British auction house Bonhams recently withdrew a Roman marble head of Hermes from its antiquities sale in London, after a researcher provided evidence of links to Gianfranco Becchina, who was convicted in Italy in 2011 of dealing in illegal antiquities.

Bonhams withdrew the head, which was estimated at $17,000-25,000, at the request of Greece’s Directorate of Documentation and Protection of Cultural Property of the Ministry of Culture and Sport.

The work was displayed in seized photographs showing a possible origin and illegal export from Greece.

Dr Christos Tsirogiannis, a research assistant with the Trafficking Culture Project, at the University of Glasgow in Scotland, turned up pictures from the so-called ‘Becchina Archives’, a collection of photos and documents confiscated by Italian and Swiss authorities in 2002 and 2005.
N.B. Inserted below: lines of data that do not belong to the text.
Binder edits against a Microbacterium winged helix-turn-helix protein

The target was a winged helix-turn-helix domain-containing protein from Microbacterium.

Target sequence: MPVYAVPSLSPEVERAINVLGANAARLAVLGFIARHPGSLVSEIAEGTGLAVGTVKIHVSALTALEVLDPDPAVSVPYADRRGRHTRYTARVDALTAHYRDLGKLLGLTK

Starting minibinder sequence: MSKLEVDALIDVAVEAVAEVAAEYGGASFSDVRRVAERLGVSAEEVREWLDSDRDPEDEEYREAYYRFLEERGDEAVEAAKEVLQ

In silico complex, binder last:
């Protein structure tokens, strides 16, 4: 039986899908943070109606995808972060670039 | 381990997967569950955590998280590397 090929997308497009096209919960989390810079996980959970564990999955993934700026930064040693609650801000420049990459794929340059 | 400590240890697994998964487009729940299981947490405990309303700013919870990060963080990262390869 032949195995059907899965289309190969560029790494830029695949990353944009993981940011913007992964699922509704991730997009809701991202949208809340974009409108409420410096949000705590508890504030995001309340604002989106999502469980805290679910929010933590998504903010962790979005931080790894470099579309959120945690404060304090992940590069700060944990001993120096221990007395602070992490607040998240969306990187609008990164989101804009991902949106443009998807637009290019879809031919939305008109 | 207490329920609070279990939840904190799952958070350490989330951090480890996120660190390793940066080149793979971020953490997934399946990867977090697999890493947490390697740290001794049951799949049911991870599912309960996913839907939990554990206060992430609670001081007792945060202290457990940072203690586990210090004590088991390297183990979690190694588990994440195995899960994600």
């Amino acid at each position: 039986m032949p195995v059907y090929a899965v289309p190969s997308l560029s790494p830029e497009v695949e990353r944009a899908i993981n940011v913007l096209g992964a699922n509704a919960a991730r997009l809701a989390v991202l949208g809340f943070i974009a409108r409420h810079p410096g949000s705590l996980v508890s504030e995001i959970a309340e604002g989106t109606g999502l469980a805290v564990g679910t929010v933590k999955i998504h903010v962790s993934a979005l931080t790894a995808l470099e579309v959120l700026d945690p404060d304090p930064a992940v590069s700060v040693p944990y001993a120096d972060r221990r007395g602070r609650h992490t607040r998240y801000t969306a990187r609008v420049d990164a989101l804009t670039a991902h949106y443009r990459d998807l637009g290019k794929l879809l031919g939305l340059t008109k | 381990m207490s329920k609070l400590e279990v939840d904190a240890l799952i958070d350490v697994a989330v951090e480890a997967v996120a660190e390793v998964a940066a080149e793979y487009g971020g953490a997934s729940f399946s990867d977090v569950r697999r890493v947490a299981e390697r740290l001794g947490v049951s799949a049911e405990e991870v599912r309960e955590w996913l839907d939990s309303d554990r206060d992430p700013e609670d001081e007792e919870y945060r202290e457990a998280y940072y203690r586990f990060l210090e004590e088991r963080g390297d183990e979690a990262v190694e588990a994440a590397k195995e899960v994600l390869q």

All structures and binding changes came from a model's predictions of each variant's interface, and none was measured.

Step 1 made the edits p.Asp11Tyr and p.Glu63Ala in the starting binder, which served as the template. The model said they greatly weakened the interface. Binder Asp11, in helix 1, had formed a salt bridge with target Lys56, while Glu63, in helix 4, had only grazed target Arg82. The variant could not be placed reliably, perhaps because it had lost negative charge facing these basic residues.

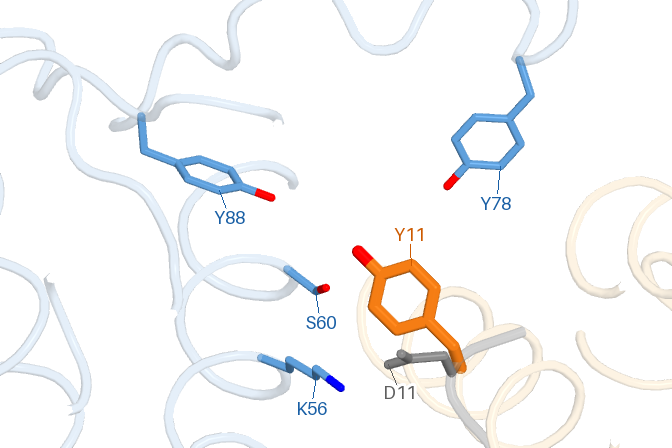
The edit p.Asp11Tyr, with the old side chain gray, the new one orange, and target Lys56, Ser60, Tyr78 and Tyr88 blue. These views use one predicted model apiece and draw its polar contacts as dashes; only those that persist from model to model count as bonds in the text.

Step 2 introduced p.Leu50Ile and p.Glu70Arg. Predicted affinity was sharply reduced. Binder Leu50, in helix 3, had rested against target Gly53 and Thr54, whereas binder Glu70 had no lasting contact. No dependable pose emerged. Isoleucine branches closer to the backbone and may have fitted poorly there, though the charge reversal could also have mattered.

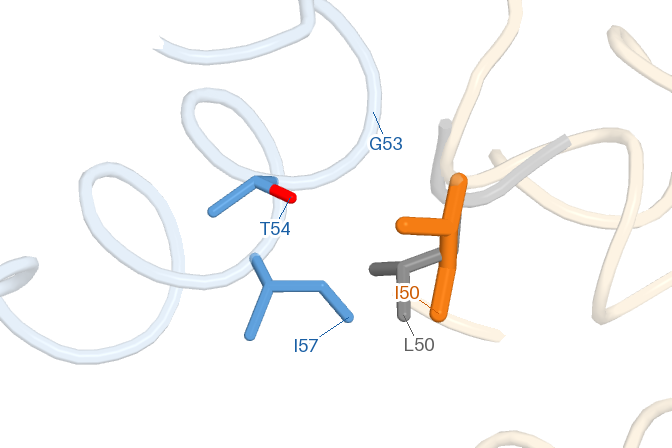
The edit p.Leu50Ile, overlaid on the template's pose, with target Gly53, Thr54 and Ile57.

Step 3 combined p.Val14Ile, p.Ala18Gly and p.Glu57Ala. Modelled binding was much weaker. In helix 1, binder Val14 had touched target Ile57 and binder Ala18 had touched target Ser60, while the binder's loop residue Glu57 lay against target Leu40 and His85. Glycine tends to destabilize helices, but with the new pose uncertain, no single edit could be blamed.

The archives were particularly damning as they laid out the scope and extent of Becchina’s trade in looted objects.

“The origin of the head is Greece, because it is a Greek looter named Costas Gaitanis … who sent to Becchina on May 29th, 1987, the Polaroids depicting the head,” Tsirogiannis wrote to David Gill of Looted Matters.

According to the Bonhams catalogue page prior to withdrawal of the lot, the circa 1st to 2nd century AD head was in the collection of Nicolas Koutoulakis from 1965, five years prior to the UNESCO Convention that was designed to halt the trade in looted antiquities.